Recorded data
□ □ □

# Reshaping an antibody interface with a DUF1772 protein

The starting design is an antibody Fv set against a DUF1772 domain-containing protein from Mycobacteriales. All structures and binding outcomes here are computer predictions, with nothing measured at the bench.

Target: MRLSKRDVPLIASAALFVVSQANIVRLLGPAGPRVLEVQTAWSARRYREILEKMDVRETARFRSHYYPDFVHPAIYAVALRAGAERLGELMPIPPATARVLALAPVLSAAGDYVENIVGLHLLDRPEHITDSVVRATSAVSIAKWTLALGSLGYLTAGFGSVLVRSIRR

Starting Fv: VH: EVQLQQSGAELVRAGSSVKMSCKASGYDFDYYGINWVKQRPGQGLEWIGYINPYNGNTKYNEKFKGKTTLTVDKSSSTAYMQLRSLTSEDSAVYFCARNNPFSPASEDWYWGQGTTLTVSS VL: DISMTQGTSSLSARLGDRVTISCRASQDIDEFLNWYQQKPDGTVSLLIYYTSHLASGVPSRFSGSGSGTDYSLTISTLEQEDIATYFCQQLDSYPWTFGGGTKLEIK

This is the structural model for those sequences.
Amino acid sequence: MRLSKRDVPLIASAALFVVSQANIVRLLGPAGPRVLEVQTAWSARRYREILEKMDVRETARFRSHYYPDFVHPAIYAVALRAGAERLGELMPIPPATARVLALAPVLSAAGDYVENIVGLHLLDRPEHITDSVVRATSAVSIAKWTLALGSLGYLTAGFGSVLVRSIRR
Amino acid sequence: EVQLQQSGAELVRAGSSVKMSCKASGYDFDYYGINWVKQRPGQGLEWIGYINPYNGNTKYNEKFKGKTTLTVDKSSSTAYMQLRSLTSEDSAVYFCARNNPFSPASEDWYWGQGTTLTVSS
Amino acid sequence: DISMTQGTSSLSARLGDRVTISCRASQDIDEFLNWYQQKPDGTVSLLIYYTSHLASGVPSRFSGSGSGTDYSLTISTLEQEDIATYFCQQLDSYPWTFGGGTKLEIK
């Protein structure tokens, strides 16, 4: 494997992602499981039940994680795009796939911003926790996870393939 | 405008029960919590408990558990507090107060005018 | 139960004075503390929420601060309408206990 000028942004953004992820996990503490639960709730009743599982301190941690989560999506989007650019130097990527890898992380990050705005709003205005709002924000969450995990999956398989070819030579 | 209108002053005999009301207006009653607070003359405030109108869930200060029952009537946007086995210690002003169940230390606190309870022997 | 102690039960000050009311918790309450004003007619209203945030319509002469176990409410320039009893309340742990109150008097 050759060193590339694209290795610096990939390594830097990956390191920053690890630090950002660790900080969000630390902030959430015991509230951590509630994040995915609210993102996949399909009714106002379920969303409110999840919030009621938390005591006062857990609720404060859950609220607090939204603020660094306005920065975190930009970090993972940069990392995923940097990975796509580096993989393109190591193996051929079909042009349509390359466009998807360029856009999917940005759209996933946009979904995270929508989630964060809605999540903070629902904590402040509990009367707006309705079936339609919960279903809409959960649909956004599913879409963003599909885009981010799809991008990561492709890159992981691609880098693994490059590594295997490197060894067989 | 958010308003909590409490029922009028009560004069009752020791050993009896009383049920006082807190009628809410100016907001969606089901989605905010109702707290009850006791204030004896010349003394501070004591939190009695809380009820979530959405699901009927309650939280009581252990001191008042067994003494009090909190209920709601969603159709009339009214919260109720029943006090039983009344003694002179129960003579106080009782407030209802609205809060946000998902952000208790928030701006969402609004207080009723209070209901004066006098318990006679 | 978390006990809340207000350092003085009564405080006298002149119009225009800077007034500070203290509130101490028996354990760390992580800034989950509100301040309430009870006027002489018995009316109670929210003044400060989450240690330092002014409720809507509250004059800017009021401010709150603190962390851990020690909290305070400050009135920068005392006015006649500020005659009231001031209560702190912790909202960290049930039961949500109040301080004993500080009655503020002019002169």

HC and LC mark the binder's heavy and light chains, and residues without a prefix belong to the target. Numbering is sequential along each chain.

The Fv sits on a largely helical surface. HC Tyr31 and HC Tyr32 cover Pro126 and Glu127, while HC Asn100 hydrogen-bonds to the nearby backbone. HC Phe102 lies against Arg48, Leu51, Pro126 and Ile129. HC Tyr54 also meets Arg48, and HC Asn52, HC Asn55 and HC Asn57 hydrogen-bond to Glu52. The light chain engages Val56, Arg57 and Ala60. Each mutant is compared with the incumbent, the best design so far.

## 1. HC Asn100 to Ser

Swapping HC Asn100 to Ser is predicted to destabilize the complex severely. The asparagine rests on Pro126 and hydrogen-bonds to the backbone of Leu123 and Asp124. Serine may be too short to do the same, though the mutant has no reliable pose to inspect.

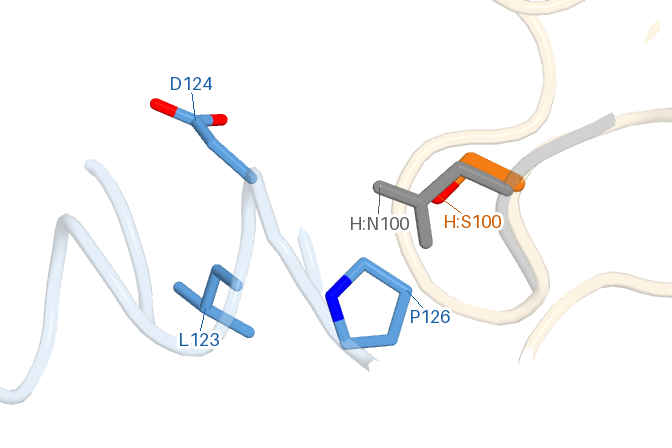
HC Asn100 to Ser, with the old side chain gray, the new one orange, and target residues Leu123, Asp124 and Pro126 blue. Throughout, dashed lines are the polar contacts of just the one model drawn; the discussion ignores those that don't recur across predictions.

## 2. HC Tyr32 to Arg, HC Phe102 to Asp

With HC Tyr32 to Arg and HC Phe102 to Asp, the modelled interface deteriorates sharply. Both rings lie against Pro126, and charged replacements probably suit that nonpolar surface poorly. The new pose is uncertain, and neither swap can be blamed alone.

□ □ □

Given the records above, restate word for word only the lines starting at the one with "The Fv sits" and ending at the one with "## 1. HC Asn100 to Ser".

The Fv sits on a largely helical surface. HC Tyr31 and HC Tyr32 cover Pro126 and Glu127, while HC Asn100 hydrogen-bonds to the nearby backbone. HC Phe102 lies against Arg48, Leu51, Pro126 and Ile129. HC Tyr54 also meets Arg48, and HC Asn52, HC Asn55 and HC Asn57 hydrogen-bond to Glu52. The light chain engages Val56, Arg57 and Ala60. Each mutant is compared with the incumbent, the best design so far.

## 1. HC Asn100 to Ser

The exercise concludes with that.